КОРИНН. Смотрите, вон мой новый господин Ганимед, брат молодой госпожи.
Входит РОЗАЛИНДА, читая бумагу.
ТОЧИЛЛИ. Лично я могу извлекать из себя такие рифмы восемь лет кряду с учетом времени на еду и сон. Именно в таком ритме позвякивают пустые бидоны у молочницы, едущей с рынка.
РОЗАЛИНДА. Отстань, дурак!
ТОЧИЛЛИ. Не угодно ли убедиться?
Это же сущий галопад двустиший. Берегитесь, эти аллюротворения заразны.
РОЗАЛИНДА. Молчи, дурак! Я нашла эти стихи на дереве.
ТОЧИЛЛИ. Зря вы сорвали с него такие незрелые плоды.
РОЗАЛИНДА. Если привить к нему тебя, выскочка, вместе с мушмулой, то плодами с этого дерева мы будем лакомиться раньше всех.
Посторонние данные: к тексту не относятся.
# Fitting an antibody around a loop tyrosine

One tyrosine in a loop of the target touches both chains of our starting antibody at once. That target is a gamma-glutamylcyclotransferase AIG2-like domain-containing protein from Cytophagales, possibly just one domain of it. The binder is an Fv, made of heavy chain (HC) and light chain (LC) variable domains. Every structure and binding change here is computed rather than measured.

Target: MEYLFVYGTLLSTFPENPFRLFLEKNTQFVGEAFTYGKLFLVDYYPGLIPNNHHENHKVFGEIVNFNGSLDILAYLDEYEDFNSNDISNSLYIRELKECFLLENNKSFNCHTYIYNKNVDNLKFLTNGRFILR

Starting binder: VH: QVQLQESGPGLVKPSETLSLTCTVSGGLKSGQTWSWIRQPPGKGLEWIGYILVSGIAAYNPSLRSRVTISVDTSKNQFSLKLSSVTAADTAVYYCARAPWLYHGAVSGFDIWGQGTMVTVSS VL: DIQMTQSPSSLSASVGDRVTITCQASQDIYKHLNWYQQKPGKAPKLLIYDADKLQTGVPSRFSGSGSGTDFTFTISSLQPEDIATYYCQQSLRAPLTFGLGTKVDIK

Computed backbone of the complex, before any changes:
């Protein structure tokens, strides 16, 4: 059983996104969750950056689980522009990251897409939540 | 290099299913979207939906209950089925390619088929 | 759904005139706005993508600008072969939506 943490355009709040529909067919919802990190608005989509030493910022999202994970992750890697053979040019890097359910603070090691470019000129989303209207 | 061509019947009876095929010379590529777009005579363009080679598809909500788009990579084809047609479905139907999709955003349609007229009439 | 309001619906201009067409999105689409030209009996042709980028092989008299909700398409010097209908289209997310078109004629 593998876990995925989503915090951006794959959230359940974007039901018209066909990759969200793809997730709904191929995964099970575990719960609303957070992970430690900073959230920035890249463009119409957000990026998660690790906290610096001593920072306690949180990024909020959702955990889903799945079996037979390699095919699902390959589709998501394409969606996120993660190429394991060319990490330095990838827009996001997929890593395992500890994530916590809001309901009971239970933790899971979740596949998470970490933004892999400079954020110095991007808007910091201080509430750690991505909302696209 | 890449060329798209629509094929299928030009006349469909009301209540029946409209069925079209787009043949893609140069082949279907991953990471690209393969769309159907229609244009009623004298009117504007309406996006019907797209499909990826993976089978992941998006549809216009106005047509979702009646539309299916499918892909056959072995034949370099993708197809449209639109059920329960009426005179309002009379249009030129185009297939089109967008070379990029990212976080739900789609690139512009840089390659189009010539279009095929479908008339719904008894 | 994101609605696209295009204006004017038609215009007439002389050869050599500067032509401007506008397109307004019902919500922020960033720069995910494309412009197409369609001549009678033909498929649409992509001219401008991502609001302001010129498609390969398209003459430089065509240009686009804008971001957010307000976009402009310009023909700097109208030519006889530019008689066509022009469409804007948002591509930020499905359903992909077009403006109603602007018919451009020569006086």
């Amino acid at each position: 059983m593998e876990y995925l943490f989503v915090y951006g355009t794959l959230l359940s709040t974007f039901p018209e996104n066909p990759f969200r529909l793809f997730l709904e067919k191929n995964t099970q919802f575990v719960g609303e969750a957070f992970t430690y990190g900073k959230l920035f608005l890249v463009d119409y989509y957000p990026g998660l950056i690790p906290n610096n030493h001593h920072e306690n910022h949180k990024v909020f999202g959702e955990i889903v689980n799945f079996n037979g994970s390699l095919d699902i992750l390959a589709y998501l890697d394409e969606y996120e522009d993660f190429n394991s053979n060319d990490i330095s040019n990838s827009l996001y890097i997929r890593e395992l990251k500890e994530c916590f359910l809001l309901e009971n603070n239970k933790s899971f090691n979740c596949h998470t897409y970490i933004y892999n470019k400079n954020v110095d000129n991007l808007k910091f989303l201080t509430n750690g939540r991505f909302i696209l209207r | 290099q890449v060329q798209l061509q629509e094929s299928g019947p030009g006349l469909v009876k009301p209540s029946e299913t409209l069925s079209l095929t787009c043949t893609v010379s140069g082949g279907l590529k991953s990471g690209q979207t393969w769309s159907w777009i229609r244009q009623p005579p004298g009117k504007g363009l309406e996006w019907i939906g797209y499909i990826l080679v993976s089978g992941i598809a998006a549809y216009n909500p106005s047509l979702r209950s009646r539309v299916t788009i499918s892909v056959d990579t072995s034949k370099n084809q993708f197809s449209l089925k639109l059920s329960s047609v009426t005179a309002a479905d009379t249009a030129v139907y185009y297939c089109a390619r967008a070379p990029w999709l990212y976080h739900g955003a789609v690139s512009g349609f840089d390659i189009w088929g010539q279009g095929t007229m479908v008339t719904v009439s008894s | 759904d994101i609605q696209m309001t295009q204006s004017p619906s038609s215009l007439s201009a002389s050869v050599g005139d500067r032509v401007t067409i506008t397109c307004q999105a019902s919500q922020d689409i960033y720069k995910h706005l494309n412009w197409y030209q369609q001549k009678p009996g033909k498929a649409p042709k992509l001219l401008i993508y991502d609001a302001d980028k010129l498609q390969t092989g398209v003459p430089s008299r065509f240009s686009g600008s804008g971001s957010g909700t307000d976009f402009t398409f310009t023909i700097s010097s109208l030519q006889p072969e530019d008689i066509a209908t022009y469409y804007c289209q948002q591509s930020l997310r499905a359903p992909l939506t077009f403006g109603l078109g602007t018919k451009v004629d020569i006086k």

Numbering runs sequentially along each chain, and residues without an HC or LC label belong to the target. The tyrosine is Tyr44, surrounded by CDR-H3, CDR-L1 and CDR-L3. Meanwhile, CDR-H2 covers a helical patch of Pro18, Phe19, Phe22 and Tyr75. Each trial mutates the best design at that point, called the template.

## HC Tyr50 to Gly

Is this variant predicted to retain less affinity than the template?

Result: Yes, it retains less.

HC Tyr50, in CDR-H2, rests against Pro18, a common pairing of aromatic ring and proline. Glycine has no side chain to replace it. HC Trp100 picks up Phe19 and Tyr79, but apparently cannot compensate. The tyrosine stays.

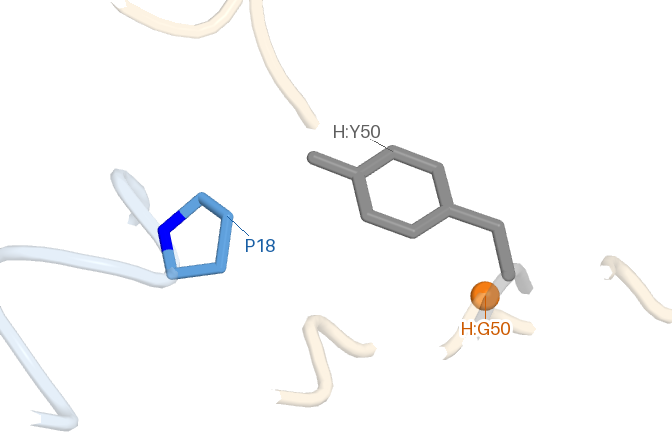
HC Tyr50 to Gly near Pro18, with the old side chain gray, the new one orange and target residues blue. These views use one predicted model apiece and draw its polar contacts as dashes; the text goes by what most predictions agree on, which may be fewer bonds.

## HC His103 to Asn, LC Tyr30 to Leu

Ты – в качестве плода – сгниешь недозрелым, благодаря чему мушмула обретает истинный вкус.
ТОЧИЛЛИ. Как вам будет угодно. Но говорить в лесу такие слова? Что он о вас подумает?
Входит СЕЛИЯ, читая бумагу.
РОЗАЛИНДА. О милосерднейший из пастырей! Немилосердно с вашей стороны нагонять скуку на вашу паству такой нудной любовной проповедью и не сказать перед нею: «Запаситесь терпением, друзья мои».
СЕЛИЯ. Вы еще не ушли, друзья мои? Пастух, забирай своего друга и иди с ним куда-нибудь.
ТОЧИЛЛИ. Придется, пастух, с честью отступить. Пусть без возов и подвод, зато с сумкой и подсумком.
(КОРИНН и ТОЧИЛЛИ уходят.)
СЕЛИЯ. Как тебе стихи?
РОЗАЛИНДА. Так себе, сестрица, тем более что в последних строчках стоп несколько больше, чем в предыдущих.
СЕЛИЯ. На них и опираются эти стихи.
РОЗАЛИНДА. Видишь ли, хромым стихам не помогут никакие подпорки. Мало того, лишние стопы, не находя опоры в хромых стихах, только усиливают их хромоту.
СЕЛИЯ. Ну, конечно, чуть ли не все деревья в лесу испещрены нашим именем, а нас это не касается.